• [Exercise prompt]
Starting with the line containing "These four mutations" and going on through the line containing "The predicted effect is positive, and", return the lines of the data below exactly, and only those.

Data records

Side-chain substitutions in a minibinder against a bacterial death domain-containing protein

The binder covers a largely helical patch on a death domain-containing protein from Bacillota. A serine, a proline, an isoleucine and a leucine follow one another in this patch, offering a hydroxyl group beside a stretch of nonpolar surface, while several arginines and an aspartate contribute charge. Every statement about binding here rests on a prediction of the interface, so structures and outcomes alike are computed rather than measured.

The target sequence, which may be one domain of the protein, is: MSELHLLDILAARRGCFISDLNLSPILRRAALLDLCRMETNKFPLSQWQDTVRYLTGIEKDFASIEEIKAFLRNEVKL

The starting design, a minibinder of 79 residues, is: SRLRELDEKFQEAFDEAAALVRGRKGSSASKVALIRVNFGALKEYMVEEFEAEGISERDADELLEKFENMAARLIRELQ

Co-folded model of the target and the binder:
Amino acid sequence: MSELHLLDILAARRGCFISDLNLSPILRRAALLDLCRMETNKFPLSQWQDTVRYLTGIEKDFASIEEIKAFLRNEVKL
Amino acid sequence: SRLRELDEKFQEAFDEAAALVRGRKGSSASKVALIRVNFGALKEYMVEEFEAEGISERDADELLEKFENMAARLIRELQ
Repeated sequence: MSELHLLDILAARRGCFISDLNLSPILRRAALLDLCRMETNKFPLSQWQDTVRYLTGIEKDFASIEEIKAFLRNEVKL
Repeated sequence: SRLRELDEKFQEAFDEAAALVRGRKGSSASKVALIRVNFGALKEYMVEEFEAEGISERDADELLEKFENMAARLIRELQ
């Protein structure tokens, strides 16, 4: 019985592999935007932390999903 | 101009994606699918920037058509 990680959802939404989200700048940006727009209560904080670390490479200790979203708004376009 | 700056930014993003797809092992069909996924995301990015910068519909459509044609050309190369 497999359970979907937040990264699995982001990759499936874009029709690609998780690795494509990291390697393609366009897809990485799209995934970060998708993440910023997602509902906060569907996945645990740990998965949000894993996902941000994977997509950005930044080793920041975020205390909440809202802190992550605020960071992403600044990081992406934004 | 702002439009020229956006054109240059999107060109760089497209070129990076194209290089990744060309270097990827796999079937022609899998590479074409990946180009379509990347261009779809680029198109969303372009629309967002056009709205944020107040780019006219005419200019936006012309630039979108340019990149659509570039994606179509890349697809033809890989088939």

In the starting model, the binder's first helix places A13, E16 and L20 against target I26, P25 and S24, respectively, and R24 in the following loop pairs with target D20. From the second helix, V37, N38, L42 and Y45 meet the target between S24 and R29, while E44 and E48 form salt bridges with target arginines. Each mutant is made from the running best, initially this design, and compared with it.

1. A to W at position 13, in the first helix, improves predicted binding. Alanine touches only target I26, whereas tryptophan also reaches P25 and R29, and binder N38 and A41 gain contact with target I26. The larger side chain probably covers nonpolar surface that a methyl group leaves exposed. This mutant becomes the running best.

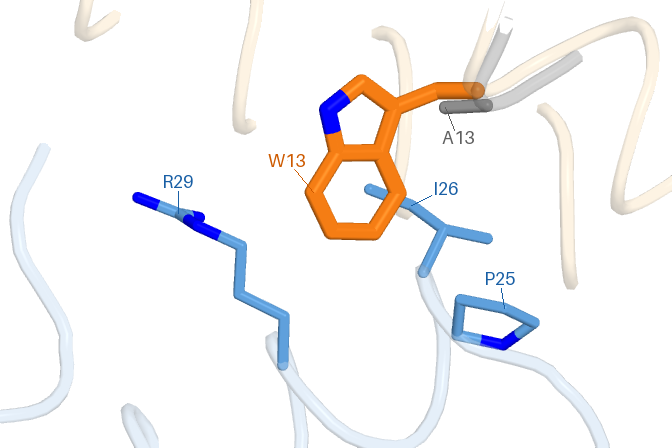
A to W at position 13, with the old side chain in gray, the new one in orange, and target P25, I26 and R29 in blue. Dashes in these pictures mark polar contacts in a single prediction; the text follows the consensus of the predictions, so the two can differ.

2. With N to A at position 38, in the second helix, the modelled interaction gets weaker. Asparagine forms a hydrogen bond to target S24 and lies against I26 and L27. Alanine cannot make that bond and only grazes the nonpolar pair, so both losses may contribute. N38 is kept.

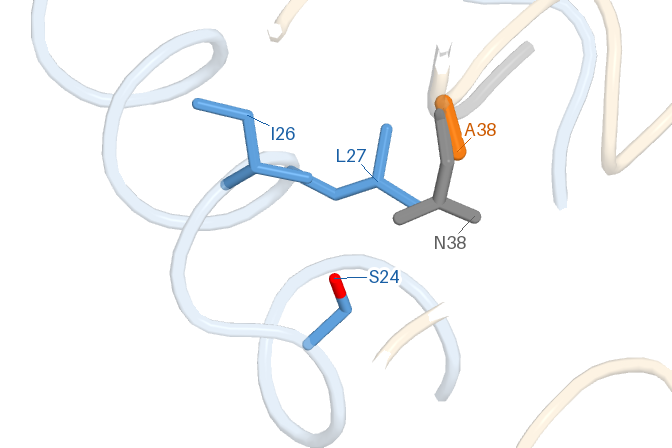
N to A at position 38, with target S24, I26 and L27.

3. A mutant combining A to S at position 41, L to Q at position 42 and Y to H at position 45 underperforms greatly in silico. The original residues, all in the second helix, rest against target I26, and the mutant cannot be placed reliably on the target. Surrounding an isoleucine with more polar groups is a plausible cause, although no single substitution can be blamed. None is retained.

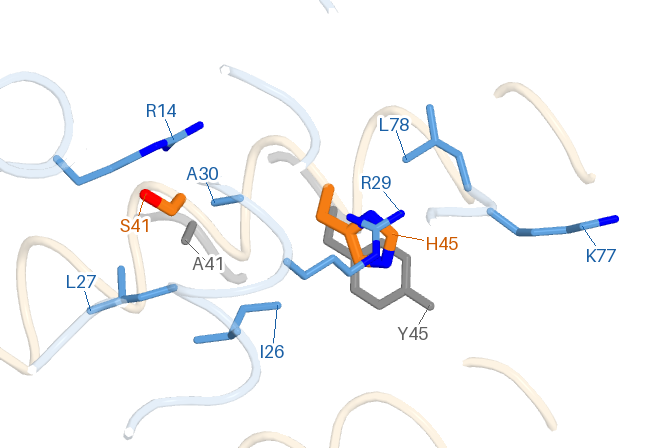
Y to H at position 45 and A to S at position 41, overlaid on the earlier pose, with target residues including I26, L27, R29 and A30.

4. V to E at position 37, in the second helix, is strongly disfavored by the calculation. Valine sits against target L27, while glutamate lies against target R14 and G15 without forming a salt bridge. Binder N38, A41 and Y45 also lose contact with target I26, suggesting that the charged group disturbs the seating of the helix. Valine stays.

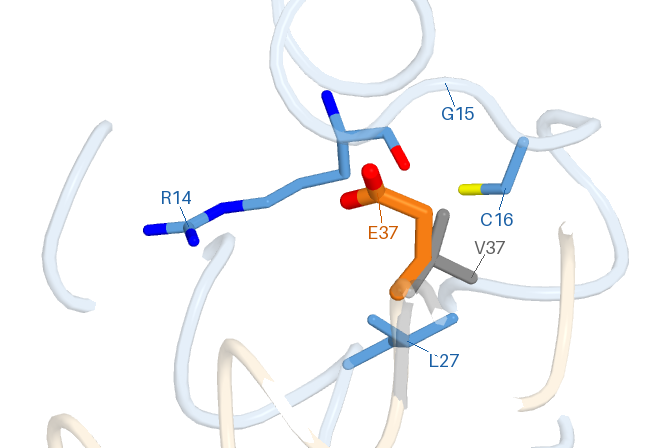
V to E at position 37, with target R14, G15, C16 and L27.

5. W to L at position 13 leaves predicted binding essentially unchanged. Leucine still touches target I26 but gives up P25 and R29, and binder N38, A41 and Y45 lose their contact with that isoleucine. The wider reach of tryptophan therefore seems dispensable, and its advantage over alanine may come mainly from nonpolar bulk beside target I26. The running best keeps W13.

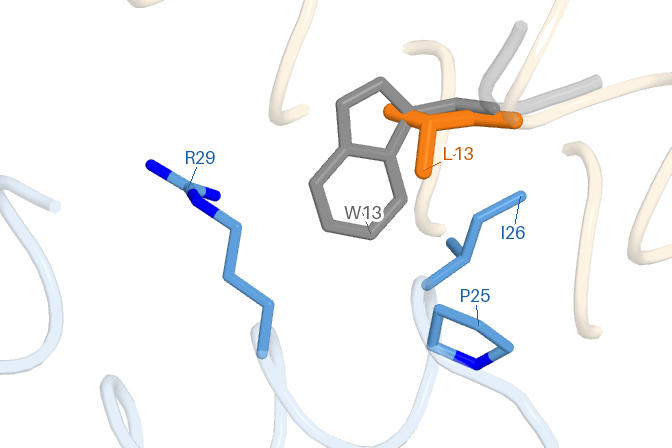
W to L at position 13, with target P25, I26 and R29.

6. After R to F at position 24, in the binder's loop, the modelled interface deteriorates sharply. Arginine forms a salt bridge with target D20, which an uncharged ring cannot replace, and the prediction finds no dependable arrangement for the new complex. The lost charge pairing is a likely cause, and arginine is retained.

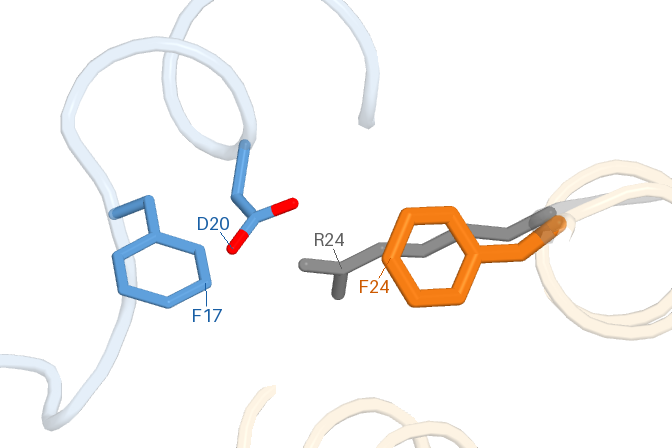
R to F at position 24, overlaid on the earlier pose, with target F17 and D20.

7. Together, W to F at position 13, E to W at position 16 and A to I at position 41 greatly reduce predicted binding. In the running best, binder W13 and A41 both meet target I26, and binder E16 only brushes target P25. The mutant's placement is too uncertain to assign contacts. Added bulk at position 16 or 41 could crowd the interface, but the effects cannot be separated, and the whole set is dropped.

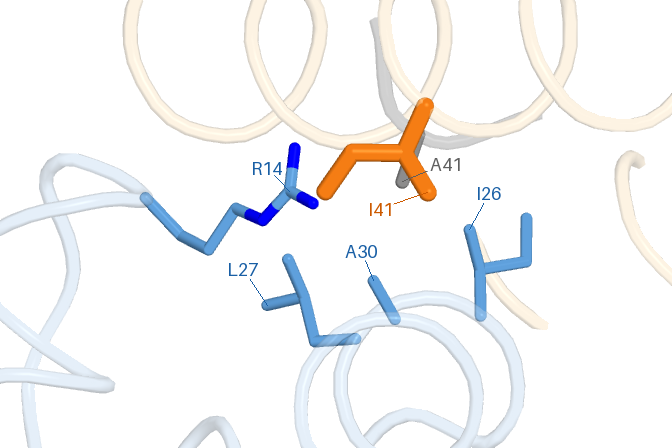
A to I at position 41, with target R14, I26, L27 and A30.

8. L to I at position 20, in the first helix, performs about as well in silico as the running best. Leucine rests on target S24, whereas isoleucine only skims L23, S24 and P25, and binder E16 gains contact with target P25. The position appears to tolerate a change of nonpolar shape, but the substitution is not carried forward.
--
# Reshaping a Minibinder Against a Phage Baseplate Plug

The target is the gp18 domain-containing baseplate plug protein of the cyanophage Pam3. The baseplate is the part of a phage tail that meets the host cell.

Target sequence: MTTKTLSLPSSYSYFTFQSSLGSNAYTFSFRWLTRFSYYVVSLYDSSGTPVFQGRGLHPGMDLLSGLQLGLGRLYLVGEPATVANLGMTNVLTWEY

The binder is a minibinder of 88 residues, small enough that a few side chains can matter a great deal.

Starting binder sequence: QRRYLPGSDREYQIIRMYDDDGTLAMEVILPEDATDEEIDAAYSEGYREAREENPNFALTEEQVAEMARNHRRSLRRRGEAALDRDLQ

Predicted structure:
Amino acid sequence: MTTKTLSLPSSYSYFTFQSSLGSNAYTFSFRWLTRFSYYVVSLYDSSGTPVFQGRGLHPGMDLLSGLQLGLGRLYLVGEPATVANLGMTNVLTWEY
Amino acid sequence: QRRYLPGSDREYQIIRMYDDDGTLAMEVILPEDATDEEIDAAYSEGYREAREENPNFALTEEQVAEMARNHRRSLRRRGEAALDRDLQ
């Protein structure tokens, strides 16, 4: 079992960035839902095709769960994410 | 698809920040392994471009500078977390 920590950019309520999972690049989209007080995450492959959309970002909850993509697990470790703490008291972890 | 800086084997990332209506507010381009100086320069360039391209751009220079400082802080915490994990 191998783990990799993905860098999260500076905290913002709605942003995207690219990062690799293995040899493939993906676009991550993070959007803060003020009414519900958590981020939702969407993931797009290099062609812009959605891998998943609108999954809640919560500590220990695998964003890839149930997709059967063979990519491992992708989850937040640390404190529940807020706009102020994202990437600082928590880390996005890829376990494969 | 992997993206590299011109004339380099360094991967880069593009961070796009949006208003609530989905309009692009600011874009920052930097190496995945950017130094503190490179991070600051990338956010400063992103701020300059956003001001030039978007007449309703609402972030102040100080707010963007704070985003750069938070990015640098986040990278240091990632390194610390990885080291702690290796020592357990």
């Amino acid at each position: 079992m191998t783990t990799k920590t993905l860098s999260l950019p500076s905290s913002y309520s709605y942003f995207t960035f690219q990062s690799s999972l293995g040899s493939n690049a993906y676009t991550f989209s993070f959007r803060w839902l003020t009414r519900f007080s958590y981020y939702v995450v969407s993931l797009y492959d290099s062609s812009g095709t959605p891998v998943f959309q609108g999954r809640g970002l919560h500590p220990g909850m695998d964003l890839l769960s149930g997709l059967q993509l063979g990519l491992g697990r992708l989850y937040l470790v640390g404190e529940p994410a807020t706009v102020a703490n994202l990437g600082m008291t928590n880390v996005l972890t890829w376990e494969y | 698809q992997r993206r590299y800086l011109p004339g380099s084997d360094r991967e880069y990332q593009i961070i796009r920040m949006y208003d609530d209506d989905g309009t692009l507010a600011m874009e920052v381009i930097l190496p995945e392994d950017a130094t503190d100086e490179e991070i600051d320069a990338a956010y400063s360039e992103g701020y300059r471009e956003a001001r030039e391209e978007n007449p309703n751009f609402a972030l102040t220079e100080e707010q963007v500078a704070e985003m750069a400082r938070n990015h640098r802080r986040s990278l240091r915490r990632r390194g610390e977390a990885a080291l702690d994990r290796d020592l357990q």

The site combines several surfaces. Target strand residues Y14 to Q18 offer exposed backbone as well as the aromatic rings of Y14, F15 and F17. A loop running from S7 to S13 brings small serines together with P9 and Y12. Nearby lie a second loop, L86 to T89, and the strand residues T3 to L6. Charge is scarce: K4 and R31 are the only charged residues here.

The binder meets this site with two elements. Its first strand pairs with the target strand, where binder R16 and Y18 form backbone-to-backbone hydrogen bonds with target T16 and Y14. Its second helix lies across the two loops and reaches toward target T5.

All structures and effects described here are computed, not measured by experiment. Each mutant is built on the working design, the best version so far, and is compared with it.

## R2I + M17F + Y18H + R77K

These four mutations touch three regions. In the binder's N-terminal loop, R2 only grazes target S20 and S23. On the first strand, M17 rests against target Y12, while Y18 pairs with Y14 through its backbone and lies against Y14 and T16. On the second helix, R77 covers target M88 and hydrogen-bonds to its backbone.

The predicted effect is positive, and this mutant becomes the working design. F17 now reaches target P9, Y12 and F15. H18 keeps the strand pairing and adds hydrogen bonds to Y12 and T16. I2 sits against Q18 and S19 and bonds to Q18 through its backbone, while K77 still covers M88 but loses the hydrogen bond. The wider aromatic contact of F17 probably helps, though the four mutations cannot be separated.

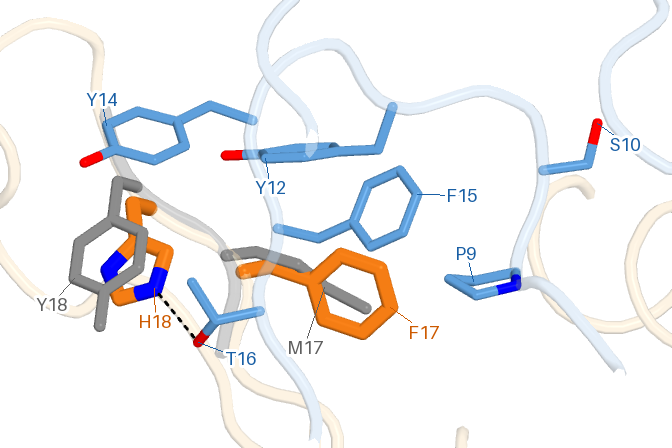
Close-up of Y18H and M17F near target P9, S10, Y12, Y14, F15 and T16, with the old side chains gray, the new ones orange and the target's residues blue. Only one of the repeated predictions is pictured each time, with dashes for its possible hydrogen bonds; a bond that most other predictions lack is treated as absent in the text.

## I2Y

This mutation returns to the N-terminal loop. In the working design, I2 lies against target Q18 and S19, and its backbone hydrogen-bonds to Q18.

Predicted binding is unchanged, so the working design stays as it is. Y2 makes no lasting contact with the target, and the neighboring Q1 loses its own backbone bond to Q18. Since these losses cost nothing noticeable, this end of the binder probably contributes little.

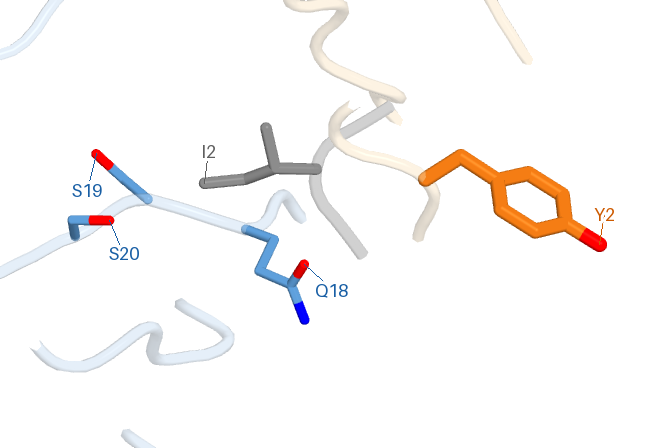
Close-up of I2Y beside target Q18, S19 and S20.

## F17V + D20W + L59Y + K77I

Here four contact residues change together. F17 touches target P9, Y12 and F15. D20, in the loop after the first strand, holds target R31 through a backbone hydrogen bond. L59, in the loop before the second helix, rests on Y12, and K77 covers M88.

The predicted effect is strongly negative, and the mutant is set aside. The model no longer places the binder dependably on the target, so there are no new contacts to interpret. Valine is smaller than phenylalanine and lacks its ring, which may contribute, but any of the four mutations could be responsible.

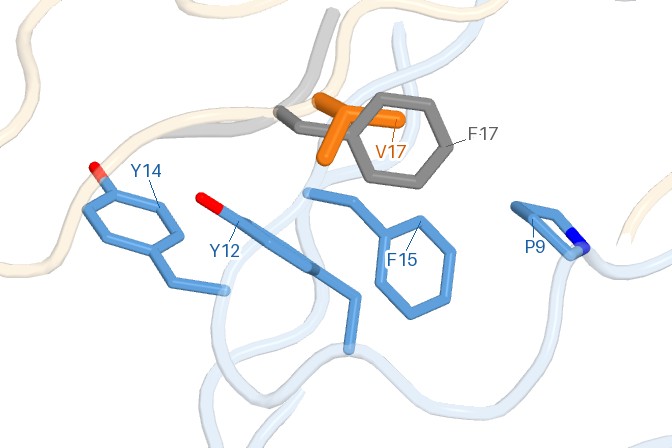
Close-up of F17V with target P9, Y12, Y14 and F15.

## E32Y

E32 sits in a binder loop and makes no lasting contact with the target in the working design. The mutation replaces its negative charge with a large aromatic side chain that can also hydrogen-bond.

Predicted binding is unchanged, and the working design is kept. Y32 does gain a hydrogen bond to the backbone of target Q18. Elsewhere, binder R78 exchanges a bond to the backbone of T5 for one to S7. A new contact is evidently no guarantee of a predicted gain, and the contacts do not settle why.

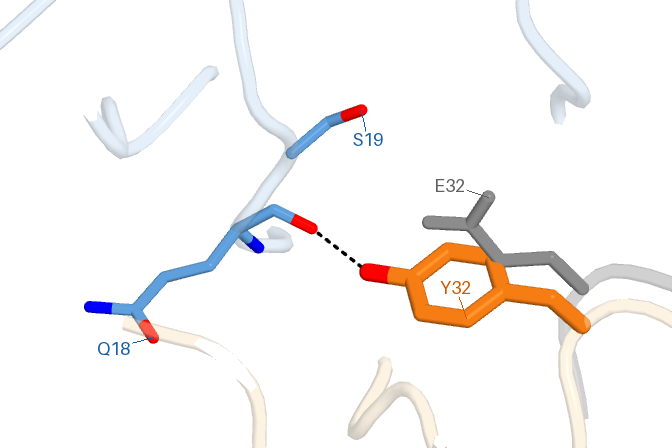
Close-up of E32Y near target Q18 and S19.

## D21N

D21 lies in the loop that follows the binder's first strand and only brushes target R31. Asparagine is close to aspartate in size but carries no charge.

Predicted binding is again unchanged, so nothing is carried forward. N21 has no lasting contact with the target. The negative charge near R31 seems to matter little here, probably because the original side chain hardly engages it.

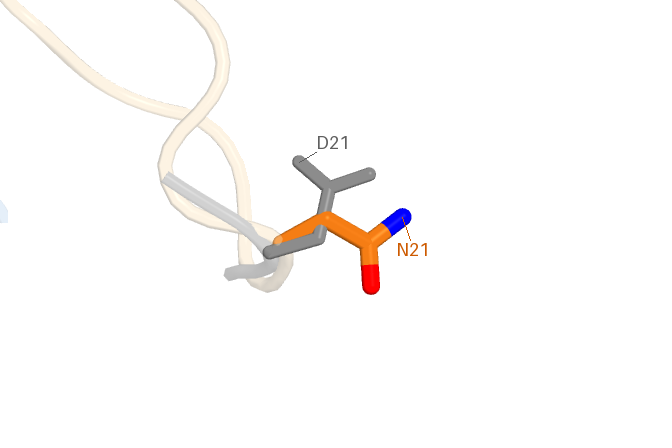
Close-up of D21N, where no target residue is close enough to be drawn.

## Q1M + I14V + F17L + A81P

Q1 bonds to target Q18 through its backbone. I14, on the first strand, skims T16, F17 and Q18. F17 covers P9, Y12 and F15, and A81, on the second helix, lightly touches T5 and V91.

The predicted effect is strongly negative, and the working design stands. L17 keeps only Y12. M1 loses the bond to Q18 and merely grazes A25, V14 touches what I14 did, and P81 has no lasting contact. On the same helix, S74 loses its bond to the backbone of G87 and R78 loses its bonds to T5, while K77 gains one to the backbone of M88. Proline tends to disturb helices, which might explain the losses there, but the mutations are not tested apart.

• [Written solution]
These four mutations touch three regions. In the binder's N-terminal loop, R2 only grazes target S20 and S23. On the first strand, M17 rests against target Y12, while Y18 pairs with Y14 through its backbone and lies against Y14 and T16. On the second helix, R77 covers target M88 and hydrogen-bonds to its backbone.

The predicted effect is positive, and this mutant becomes the working design. F17 now reaches target P9, Y12 and F15. H18 keeps the strand pairing and adds hydrogen bonds to Y12 and T16. I2 sits against Q18 and S19 and bonds to Q18 through its backbone, while K77 still covers M88 but loses the hydrogen bond. The wider aromatic contact of F17 probably helps, though the four mutations cannot be separated.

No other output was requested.